Now, coming to other techniques which I have told clock tuning and adaptive body bias
and adaptive supply voltage can be used.
And by here you can use adaptive body biasing to you know you can apply different
body bias to different dies. So, if the chip is too hot so, you will increase the body bias
you can see and you will push it to closer to the nominal threshold voltage. Similarly, if
the device is too slow then you can increase the body bias; that means, you can use
forward body bias and you can have you can improve the performance. So, we will find
that adaptive body biasing allows tuning of each die to meet specs leads to increased
yields. So, what you are doing? After the fabrication has been done each die is provided
with different body bias so, this can be done in two ways. So, entire die can be having a
single body bias or different parts of the die can have different body bias we shall see.
So, in this particular plot as you can see these curves are without anybody bias so, we
can find wide distribution of the normalized frequency and leakage. So, whenever you do
adaptive body biasing those yellow plots corresponds to adaptive body biasing.
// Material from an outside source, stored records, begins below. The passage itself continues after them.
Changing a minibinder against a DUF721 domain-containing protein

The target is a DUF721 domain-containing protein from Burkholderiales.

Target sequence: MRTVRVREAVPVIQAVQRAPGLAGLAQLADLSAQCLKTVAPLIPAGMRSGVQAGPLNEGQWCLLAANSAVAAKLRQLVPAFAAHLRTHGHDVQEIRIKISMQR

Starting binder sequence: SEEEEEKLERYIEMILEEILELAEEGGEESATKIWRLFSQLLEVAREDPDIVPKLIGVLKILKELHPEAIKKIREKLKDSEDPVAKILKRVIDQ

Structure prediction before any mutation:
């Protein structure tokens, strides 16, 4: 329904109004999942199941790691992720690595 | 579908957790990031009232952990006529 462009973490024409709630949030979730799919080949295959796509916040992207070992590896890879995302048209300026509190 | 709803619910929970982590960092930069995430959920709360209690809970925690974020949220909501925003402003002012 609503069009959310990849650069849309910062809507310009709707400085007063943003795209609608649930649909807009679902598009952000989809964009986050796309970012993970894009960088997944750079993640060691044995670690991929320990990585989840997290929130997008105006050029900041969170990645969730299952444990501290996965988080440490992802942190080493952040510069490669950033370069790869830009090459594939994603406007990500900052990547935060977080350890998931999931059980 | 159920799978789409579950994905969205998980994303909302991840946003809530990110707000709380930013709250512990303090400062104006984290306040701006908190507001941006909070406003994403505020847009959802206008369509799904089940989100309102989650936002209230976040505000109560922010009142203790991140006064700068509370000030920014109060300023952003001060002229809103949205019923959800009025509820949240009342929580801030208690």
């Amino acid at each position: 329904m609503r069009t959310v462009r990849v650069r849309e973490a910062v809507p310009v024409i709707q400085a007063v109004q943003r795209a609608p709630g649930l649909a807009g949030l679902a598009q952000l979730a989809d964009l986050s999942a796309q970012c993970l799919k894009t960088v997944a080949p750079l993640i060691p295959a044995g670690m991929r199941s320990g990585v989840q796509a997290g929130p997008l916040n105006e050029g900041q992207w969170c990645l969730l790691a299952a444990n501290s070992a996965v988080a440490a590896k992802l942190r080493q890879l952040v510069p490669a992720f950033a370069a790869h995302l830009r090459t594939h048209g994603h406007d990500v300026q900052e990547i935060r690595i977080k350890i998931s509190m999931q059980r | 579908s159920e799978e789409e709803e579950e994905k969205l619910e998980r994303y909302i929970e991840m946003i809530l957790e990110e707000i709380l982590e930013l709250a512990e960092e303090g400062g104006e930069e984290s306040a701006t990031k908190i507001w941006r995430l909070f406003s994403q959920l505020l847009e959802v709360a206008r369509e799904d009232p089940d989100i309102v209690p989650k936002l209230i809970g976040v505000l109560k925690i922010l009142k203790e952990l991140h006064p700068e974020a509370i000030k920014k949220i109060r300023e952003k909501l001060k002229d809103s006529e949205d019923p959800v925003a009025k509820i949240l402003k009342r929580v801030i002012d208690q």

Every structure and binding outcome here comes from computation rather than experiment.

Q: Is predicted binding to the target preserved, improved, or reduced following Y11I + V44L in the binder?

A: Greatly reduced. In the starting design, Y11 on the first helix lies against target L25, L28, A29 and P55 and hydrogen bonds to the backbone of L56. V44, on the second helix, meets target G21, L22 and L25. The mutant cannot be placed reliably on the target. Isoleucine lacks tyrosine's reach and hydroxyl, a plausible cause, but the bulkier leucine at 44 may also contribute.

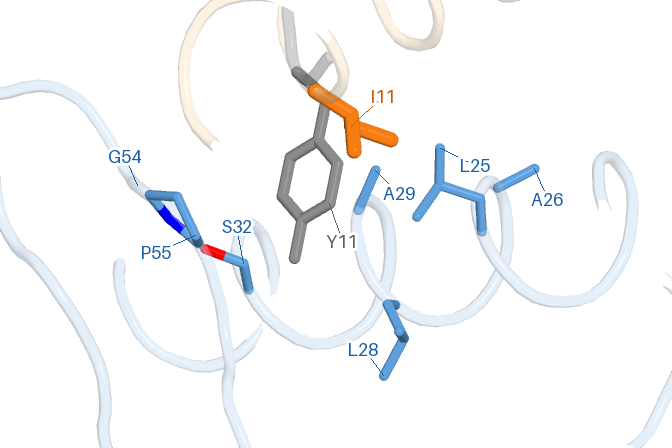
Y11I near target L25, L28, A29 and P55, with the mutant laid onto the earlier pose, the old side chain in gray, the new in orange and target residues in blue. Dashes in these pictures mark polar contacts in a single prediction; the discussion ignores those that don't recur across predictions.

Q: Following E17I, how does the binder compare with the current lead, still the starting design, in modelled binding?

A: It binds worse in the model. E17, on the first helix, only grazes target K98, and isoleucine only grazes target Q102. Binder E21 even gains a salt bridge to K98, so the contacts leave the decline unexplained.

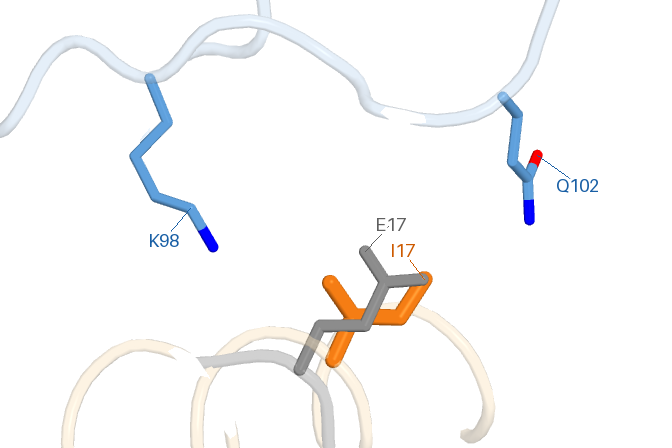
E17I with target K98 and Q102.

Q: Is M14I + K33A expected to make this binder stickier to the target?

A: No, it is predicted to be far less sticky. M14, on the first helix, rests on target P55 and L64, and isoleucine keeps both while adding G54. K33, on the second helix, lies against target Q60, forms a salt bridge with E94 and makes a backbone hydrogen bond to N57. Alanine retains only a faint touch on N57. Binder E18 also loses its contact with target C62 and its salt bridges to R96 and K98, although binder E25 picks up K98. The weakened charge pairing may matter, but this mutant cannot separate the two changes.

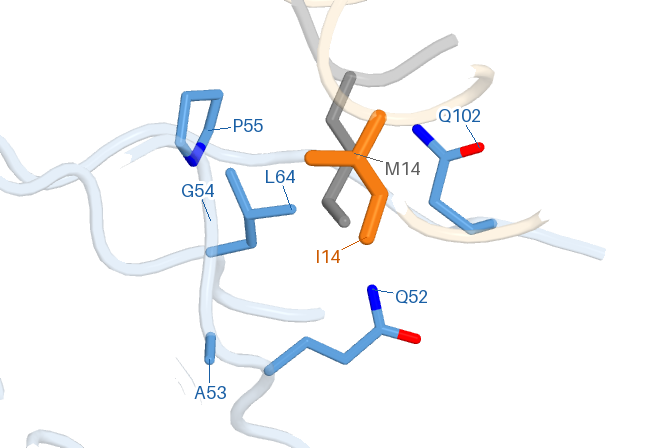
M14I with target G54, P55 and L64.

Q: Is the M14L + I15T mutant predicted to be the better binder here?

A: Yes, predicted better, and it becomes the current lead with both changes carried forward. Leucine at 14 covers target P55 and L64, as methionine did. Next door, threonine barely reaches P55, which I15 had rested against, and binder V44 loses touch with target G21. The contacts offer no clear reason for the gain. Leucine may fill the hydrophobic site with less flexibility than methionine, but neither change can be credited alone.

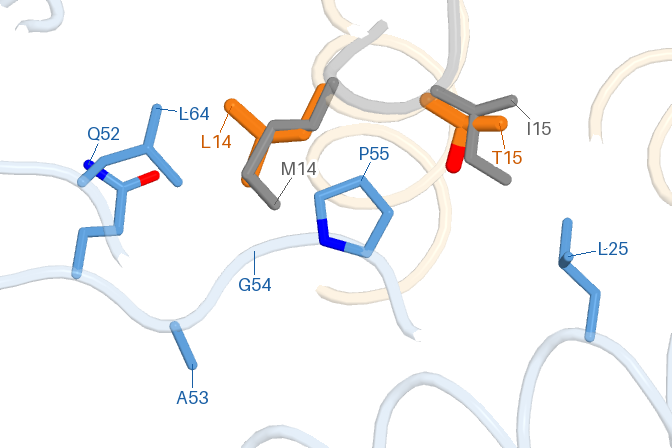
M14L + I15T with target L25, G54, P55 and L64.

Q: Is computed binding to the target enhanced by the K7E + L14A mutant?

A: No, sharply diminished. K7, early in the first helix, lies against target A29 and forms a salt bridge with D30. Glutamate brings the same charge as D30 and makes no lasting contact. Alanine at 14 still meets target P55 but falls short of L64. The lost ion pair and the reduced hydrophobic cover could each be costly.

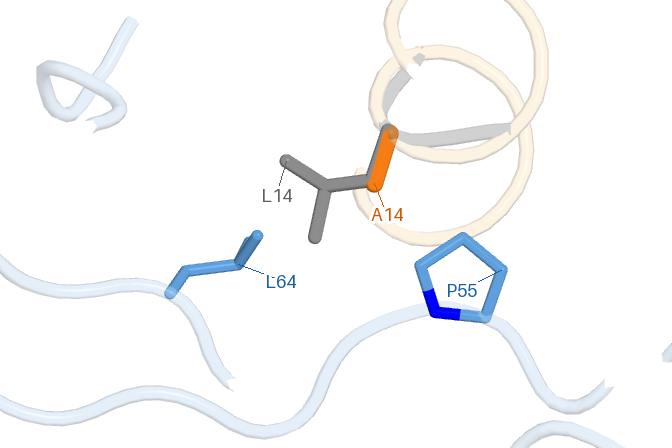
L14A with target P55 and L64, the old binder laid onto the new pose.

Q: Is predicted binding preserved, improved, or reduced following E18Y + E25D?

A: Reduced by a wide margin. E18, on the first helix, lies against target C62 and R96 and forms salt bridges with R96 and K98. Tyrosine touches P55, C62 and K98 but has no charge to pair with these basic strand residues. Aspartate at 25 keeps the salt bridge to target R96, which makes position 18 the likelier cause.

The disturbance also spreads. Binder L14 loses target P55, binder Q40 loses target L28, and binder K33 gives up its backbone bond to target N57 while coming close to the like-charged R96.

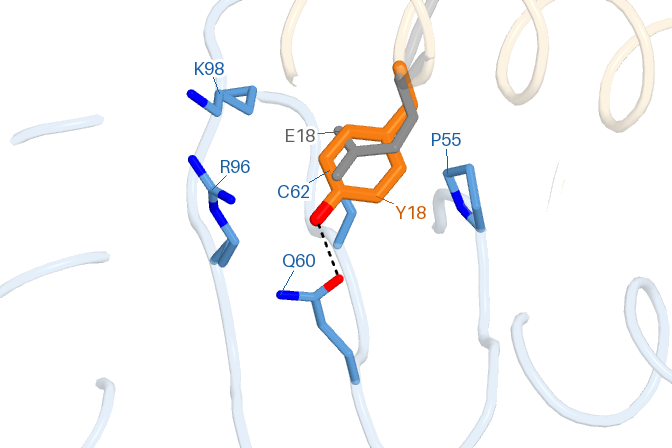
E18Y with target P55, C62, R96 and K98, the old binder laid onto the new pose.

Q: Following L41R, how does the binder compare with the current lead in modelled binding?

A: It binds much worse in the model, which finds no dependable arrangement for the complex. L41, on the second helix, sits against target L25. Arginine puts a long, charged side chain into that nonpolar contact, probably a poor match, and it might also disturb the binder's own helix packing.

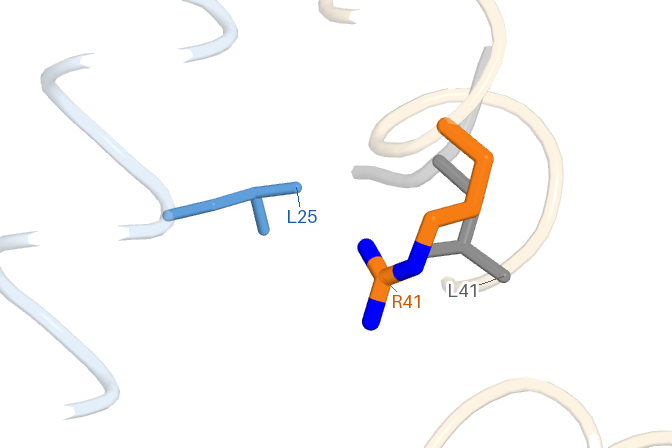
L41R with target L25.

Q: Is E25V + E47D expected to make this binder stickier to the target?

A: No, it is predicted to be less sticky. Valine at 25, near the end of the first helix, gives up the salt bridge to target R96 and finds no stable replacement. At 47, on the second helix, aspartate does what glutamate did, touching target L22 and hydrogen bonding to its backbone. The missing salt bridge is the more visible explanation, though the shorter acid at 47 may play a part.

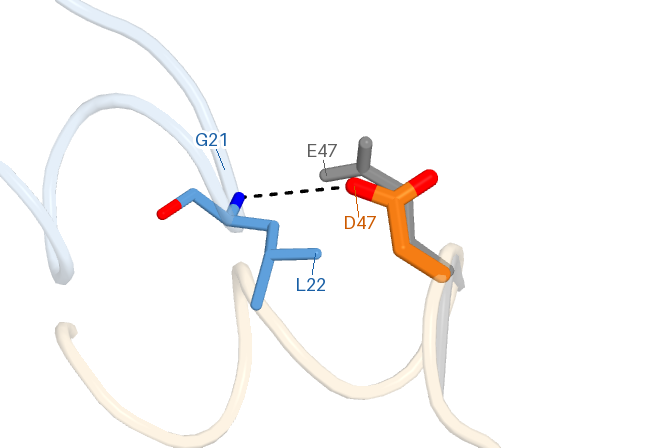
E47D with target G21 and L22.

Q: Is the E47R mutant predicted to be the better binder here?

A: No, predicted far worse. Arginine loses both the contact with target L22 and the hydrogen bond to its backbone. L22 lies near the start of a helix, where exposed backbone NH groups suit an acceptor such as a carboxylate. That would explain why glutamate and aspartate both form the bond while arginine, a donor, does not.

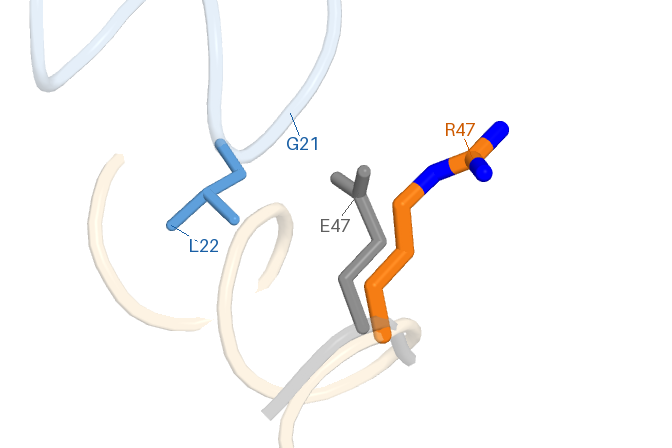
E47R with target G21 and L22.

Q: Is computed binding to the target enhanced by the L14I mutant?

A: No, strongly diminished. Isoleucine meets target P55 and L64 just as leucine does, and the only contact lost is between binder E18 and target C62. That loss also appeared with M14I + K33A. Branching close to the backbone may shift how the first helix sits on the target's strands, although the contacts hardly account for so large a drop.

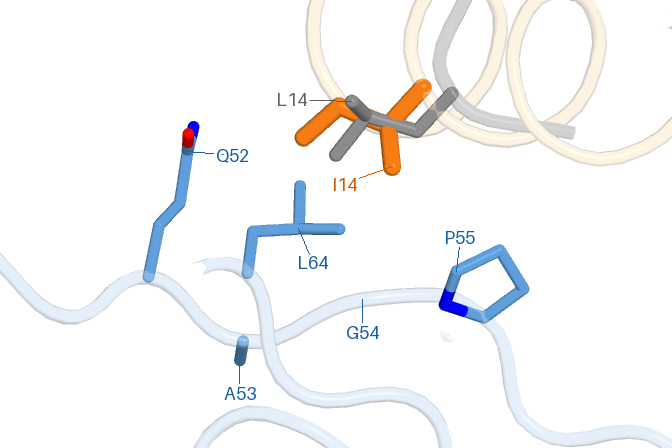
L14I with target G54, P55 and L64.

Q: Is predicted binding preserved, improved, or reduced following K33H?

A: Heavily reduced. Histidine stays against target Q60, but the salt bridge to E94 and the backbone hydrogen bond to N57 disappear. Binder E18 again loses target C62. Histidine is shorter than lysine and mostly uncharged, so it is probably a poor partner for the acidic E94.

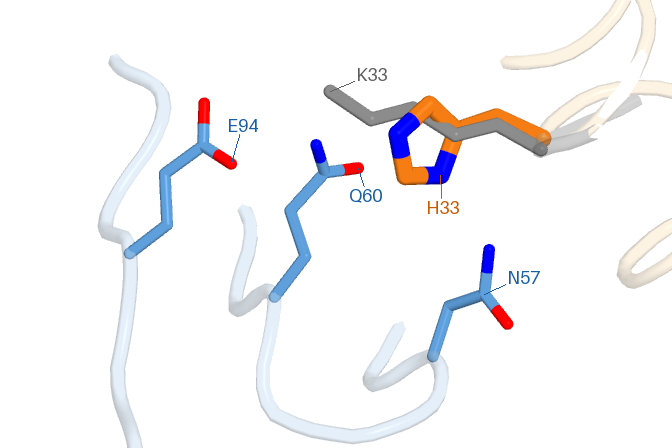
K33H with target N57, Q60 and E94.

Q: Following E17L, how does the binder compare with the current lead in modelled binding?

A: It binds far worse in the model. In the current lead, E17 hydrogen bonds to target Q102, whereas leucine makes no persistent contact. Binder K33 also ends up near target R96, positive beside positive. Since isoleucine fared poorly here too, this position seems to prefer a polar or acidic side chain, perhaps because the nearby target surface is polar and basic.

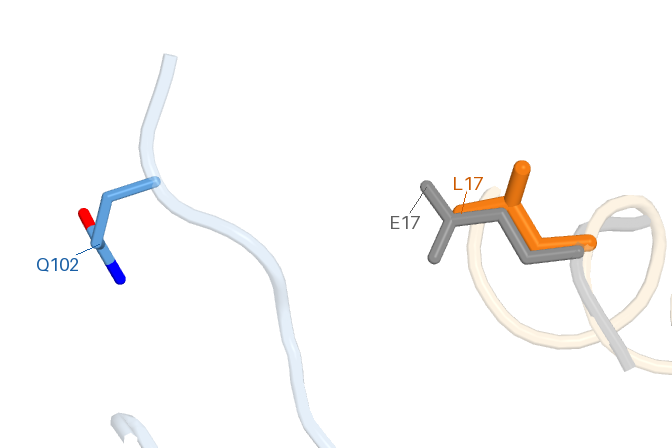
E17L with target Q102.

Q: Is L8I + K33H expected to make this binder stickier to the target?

So, we
find that frequency distribution is over a small range; that means the performance is
improved significantly. And particularly when we do within die adaptive body biasing;
that means, different parts can be can have different body biases. So, this will definitely
have better result instead of a single body bias for the entire die.
So, this within die adaptive body biasing leads to still better performance as you can see.
Most of the devices those red plots corresponds to within die adaptive body biasing and
yellow plots correspond to those I mean a single body bias for a for the entire die. So,
this shows, how the adaptive body biasing can be used to reduce the to improve the
yield?
(Refer Slide Time: 53:06)
So, this shows the impact of adaptive body biasing on die to die within die and within on
within die variations. To a starting with V t lower than the three target voltage adaptive
body bias can be used to match the main V t to all the die samples. So, what you can do?
You can start with a die with smaller; that means you will fabricate in such a way that,
the threshold voltage will be smaller than the original. Then you will be using adaptive
body biasing to have the target threshold voltage for all the dies.
So, this is how this die you are using as body bias tube so, that it reaches the target
threshold voltage for this die; obviously, different body bias has to be used and so on. So,
this is how you can do it with adaptive body biasing to match the target threshold voltage
from die to die. And here you can see the for a within die variations a can also be can
also use within or within die variations can be reduced by adapt by applying different
body biases.
(Refer Slide Time: 54:19)
And in addition to that you can use adaptive supply voltage also, you can reduce the
impact of these variations; that means, the slower dies will be used in (()) higher
threshold voltage higher supply voltage. And faster dies will be using smaller supply
voltage and that is how? You can see by using adaptive supply voltage how the
frequency of operation is improved; that means, most of the chips are now close to that
frequency bean one. So, instead of the original distributions the distribution is improving
by using adaptive supply voltage. And here you can use you can combine adaptive
supply voltage and adaptive body biasing can be done, you can see by using combined
adaptive supply voltage and adaptive body biasing. Most of the device will be will be
operating in the normal range; that means, slower devices are not existing.
(Refer Slide Time: 55:25)
And this is the somewhat similar thing, which has been proposed in this paper by the
group of by the Dennis Sylvester group. So, they I have used three phases for each gate
compute probability distribution functions of it is post silicon tuned body biased voltage.
Then phase two performs statistically aware clustering of the gates using these
probability distribution functions. Then in phase three perform post silicon tuning of the
adaptive body bias class test and by that you can see you can have very good timing
result compared to Dual vth based design.